• **PROBLEM DETAILS**:
Go through the records below and show every line with the string "tested".

--- START ---

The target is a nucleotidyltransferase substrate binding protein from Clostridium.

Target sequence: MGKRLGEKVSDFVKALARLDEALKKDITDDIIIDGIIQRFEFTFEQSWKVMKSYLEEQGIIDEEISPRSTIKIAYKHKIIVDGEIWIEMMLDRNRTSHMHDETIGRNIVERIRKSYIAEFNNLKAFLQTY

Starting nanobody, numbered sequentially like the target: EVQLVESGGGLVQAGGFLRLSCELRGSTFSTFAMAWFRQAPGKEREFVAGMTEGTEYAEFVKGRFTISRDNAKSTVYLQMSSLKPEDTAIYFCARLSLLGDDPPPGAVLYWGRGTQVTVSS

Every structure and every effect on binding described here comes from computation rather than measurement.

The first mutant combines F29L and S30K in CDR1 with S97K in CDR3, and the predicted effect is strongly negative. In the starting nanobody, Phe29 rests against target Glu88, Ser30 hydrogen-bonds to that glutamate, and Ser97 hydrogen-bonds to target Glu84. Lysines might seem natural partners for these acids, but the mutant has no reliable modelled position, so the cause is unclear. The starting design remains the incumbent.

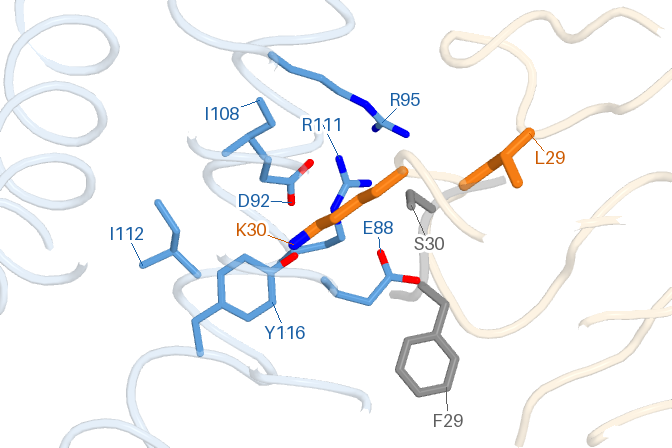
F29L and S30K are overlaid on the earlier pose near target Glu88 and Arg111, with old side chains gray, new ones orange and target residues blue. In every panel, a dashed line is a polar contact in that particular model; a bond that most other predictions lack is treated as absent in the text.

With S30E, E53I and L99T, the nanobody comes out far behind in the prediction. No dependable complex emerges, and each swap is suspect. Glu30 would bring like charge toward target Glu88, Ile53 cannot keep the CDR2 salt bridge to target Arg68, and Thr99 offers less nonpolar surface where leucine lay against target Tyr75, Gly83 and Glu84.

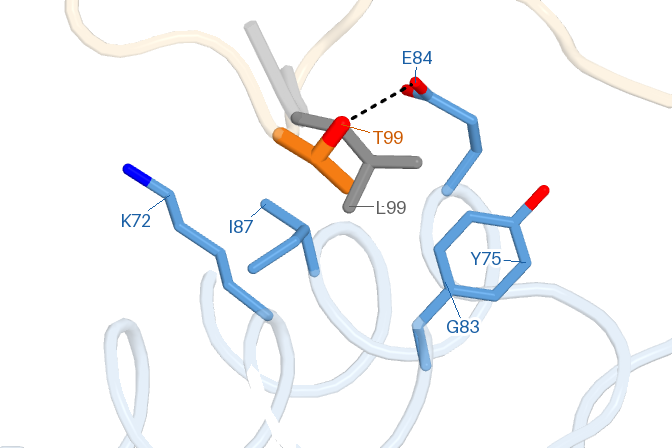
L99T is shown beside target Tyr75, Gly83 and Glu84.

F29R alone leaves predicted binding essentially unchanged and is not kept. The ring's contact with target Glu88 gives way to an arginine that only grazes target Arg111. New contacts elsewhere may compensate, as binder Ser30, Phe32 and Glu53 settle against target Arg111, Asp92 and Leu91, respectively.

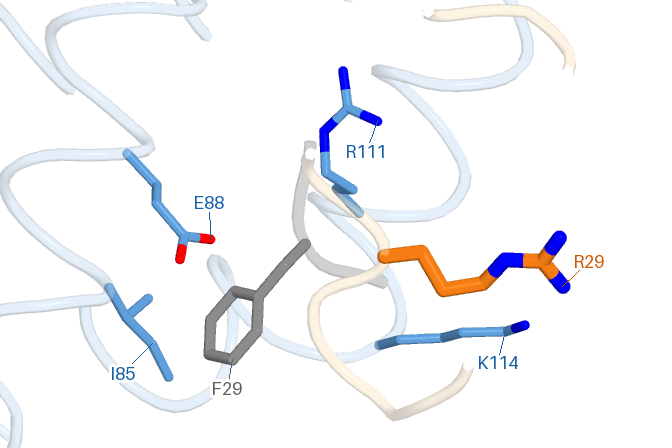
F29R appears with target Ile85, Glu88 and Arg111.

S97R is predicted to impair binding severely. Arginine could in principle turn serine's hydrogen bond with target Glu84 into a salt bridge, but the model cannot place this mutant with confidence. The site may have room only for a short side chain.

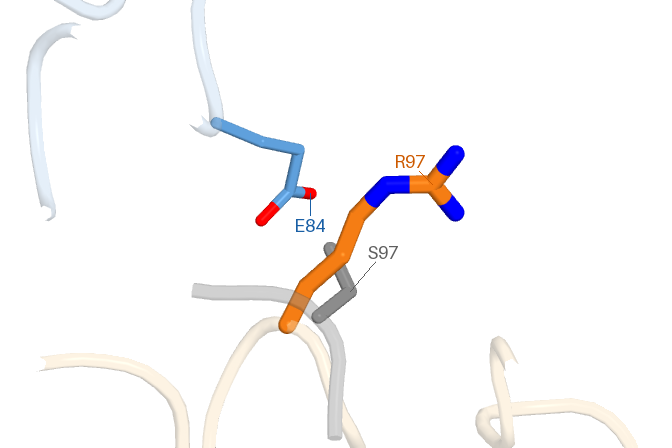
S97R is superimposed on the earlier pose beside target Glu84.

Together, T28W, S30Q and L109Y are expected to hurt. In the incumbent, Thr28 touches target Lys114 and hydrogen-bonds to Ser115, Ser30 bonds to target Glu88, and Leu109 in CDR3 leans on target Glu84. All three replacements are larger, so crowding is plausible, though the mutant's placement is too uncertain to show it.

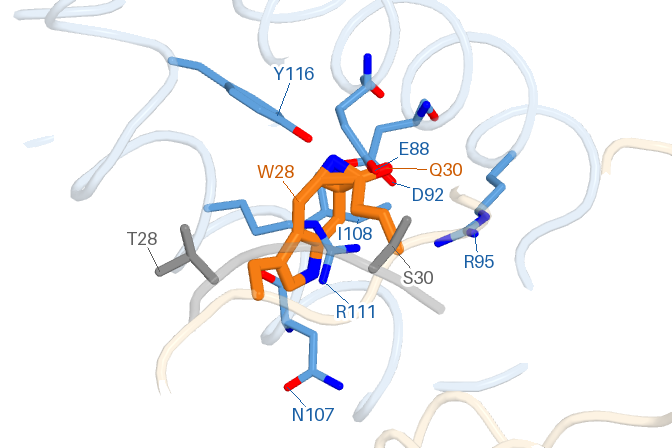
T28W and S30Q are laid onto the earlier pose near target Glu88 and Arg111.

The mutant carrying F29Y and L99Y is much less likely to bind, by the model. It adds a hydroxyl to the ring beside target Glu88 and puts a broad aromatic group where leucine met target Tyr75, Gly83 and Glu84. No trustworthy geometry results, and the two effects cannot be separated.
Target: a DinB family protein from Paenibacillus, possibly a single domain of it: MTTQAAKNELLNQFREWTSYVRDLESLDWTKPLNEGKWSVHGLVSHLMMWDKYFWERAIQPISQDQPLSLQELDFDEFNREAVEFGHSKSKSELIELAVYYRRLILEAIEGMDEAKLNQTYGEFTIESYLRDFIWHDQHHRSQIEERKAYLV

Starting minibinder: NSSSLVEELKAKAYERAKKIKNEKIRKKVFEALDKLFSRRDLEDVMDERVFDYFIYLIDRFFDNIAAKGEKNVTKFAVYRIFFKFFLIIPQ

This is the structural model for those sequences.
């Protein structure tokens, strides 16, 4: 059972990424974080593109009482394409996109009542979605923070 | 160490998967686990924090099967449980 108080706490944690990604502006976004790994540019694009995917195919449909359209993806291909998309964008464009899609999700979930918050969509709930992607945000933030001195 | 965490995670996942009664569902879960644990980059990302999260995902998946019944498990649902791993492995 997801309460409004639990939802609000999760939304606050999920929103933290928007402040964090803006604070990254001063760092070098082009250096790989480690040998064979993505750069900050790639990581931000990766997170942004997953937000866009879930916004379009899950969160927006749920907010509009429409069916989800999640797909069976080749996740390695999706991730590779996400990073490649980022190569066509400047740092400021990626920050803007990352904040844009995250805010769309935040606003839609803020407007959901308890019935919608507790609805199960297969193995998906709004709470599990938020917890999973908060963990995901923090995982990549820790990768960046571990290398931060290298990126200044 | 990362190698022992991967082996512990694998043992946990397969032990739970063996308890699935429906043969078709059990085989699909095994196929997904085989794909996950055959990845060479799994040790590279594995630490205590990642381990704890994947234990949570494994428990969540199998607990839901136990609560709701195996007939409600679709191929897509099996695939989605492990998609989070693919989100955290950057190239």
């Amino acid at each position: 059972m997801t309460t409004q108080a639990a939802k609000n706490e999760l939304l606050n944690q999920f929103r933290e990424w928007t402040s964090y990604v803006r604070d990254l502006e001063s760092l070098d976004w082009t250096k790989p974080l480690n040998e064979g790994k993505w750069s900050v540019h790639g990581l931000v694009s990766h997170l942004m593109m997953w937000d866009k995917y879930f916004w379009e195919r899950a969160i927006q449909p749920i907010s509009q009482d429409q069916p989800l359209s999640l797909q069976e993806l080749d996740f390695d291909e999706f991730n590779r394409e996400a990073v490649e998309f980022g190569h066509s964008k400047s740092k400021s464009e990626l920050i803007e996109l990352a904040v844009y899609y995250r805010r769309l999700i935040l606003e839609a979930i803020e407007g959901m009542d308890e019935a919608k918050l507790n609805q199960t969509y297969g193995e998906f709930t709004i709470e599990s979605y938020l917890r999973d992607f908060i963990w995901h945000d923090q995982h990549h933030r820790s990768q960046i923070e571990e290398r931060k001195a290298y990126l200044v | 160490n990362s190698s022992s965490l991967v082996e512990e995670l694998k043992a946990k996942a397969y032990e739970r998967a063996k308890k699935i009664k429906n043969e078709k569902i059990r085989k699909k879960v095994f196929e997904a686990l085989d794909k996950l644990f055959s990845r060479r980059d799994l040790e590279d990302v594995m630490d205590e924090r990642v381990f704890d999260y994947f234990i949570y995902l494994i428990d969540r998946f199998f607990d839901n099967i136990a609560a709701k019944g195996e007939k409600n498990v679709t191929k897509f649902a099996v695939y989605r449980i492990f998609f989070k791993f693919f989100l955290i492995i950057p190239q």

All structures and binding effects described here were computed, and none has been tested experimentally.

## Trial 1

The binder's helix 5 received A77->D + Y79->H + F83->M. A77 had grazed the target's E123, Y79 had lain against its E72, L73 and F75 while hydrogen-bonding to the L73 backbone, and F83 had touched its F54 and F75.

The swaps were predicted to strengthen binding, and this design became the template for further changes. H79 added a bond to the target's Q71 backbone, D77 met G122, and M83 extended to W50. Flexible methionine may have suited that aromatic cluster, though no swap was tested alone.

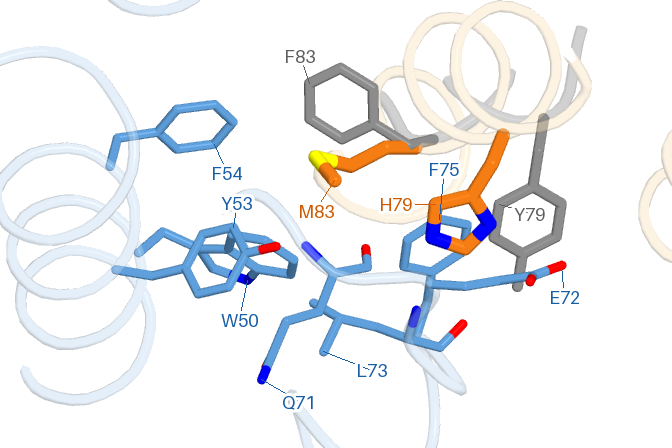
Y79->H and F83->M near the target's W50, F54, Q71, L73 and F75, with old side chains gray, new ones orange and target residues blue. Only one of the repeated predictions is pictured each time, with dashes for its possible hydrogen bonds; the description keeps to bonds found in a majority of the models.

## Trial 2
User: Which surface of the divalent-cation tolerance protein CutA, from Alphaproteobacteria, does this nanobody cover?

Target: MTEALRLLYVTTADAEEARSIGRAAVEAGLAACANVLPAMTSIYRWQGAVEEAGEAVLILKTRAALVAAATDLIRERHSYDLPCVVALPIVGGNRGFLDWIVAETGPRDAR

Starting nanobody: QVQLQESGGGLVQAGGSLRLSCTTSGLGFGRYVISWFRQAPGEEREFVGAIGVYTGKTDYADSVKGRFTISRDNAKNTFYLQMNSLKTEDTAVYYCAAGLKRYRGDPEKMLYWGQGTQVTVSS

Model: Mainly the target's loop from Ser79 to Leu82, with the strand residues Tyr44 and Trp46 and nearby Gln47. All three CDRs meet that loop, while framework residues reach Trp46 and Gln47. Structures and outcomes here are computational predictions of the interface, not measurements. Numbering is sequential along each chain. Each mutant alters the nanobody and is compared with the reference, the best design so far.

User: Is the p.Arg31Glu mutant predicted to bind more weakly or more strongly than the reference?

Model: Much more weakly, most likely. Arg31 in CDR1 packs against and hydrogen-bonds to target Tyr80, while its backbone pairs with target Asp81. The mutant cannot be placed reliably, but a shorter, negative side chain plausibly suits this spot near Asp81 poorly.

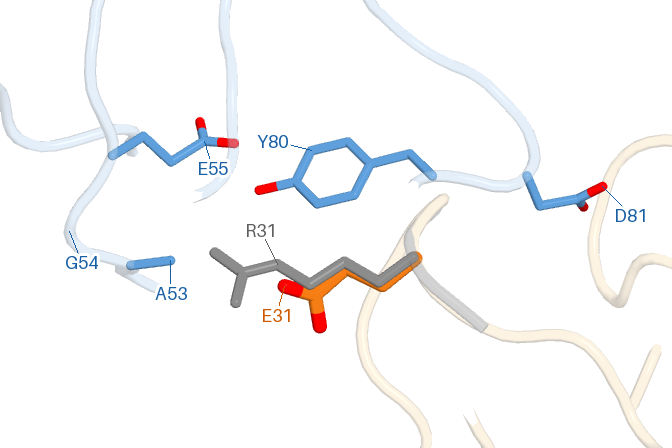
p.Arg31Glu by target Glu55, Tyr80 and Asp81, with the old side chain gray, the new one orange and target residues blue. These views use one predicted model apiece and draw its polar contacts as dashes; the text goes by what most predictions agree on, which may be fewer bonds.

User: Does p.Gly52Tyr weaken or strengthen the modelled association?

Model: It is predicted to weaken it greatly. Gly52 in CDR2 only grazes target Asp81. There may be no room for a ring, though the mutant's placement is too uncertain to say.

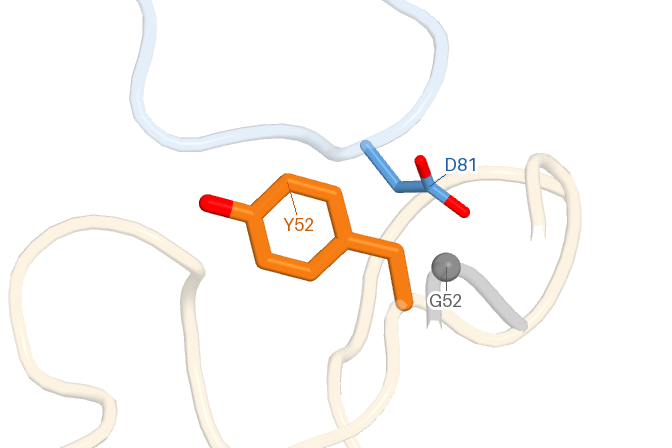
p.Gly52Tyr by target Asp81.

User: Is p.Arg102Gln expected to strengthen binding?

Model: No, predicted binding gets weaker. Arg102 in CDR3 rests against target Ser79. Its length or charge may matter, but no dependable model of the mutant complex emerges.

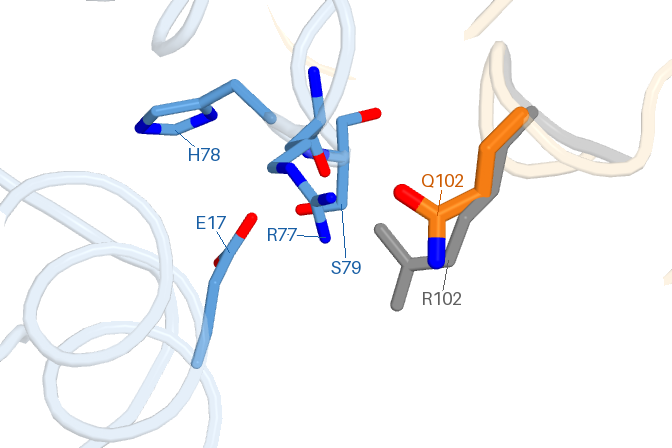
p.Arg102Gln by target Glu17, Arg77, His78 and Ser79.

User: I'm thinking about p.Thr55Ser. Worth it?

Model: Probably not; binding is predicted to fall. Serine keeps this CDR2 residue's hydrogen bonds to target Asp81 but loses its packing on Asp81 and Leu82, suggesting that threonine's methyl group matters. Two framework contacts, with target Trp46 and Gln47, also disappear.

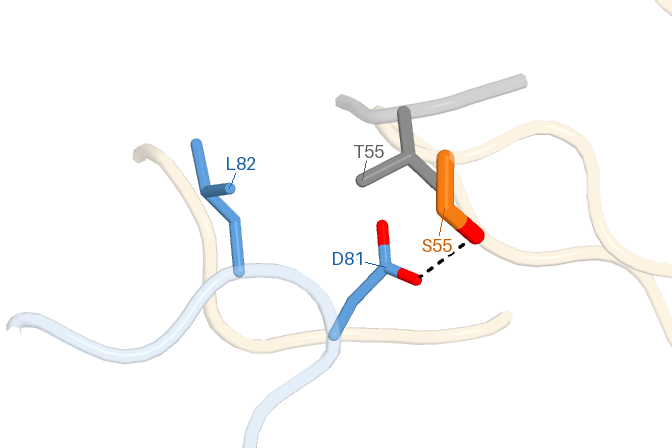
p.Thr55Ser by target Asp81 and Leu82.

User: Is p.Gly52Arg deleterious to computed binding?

--- END ---

• **SOLUTION FOR THIS PROBLEM**:
All structures and binding effects described here were computed, and none has been tested experimentally.
The swaps were predicted to strengthen binding, and this design became the template for further changes. H79 added a bond to the target's Q71 backbone, D77 met G122, and M83 extended to W50. Flexible methionine may have suited that aromatic cluster, though no swap was tested alone.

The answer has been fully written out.